彼我の差を観察して、橋渡しをすればいいだけじゃん。

僕はマイノリティ?だったから、
言語化しなければ生きていけなかったのかな。
じゃ多数派の甘えなのかもしれない?


世界はどう見えているか。
人によって異なる。
立ってるところでも異なる。
だから世界は豊かでおもしろいのだ。

で、それを阻害するqwerty以下略
posted by おおおかとしひこ at 12:14| Comment(2) | TrackBack(0) | カタナ式 | このブログの読者になる | 更新情報をチェックする
この記事へのコメント
冷静な文体などの大岡さんが認識している特徴の中にリズム感の良い文体、悪い文体、みたいな分類はあるのでしょうか。
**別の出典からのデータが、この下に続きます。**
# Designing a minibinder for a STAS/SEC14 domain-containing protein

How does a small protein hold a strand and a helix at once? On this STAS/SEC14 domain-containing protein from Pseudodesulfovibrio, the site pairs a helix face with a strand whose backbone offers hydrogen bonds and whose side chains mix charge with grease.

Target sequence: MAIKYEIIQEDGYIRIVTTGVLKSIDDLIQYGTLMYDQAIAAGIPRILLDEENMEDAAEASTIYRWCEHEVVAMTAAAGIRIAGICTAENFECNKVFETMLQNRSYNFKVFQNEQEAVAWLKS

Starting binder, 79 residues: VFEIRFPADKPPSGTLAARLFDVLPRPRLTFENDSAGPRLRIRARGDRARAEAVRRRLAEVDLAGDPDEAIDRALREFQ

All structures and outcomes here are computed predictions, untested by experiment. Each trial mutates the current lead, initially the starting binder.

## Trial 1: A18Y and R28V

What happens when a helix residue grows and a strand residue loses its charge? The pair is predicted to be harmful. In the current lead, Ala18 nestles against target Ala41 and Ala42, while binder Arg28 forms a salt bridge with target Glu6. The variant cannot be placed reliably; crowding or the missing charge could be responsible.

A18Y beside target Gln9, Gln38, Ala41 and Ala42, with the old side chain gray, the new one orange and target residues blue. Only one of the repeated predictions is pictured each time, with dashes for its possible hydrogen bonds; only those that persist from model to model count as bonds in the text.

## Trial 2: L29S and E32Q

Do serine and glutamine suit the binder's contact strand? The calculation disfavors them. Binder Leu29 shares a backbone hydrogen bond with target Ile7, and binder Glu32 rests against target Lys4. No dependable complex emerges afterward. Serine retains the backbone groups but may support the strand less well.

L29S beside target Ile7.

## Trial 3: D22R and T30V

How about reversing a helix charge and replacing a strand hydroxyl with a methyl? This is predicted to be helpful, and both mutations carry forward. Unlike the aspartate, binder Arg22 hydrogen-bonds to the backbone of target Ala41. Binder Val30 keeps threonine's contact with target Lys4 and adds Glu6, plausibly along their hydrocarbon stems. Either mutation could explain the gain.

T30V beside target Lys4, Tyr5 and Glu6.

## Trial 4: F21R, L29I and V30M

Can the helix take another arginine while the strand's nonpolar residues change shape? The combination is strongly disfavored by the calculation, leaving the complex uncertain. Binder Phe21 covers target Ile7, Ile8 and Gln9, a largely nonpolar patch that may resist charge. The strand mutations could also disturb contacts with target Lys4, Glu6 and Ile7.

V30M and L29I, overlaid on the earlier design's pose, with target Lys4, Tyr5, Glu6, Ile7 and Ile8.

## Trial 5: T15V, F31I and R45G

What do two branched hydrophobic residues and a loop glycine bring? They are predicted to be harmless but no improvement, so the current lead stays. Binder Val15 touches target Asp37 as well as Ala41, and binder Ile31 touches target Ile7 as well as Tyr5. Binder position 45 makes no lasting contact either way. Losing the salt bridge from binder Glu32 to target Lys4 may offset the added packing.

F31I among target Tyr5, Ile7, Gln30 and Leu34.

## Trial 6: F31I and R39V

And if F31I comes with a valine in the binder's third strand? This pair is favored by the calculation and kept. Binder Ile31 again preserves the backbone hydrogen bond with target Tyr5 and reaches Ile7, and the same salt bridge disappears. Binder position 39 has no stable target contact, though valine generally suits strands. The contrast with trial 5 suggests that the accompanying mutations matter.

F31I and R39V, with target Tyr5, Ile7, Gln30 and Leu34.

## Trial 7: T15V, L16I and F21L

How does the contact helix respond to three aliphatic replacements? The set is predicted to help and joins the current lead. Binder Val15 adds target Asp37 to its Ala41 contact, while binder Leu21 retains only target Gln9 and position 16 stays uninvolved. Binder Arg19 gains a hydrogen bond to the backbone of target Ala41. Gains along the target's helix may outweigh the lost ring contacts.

音声的なイメージが大岡さんにないのなら、なんかリズム揃ってなくて気持ち悪いな、みたいな私が音声イメージから汲み取る感覚を感じることは無いのだろうかと気になります。
そういう文章パーツの揃ってなさみたいなのも視覚化されたりするのでしょうか。
Posted by 宮野渉 at 2026年03月04日 02:15
>宮野渉さん

ありますよ。
歩く、腕を振って足を上げて、ジョギング、走る、散歩、踊る、などの身体的テンポ感、
息切れする、呼吸が乱れる、深呼吸、運動的な呼吸、
的な呼吸の感覚、
鼓動が速い、遅い、不整脈的、などの心臓の感覚、
みたいなものです。
触覚って実はかなり広い感覚ですね。
自転車に乗ってる感じ、車に乗ってる感じ、
ボートに乗ってる感じ、などにもなります。

乱れや転調もその感覚でわかります。

視覚的には粒が揃ってるとか揃ってないとかの、
空間的視覚?で感じます。
漢字やひらがなの濃さや密度みたいなものでも感じます。

七五調はやっぱり王道できれいに感じます。
長さと語の数のバランスがいいですね。
七五で切れずに字余りや字足らずになると気持ち悪さを感じます。
あと対句で長さや密度が揃ってないとか。


逆にわからないのは、「韻を踏んでる」です。
声に出して初めて気づくことがあります。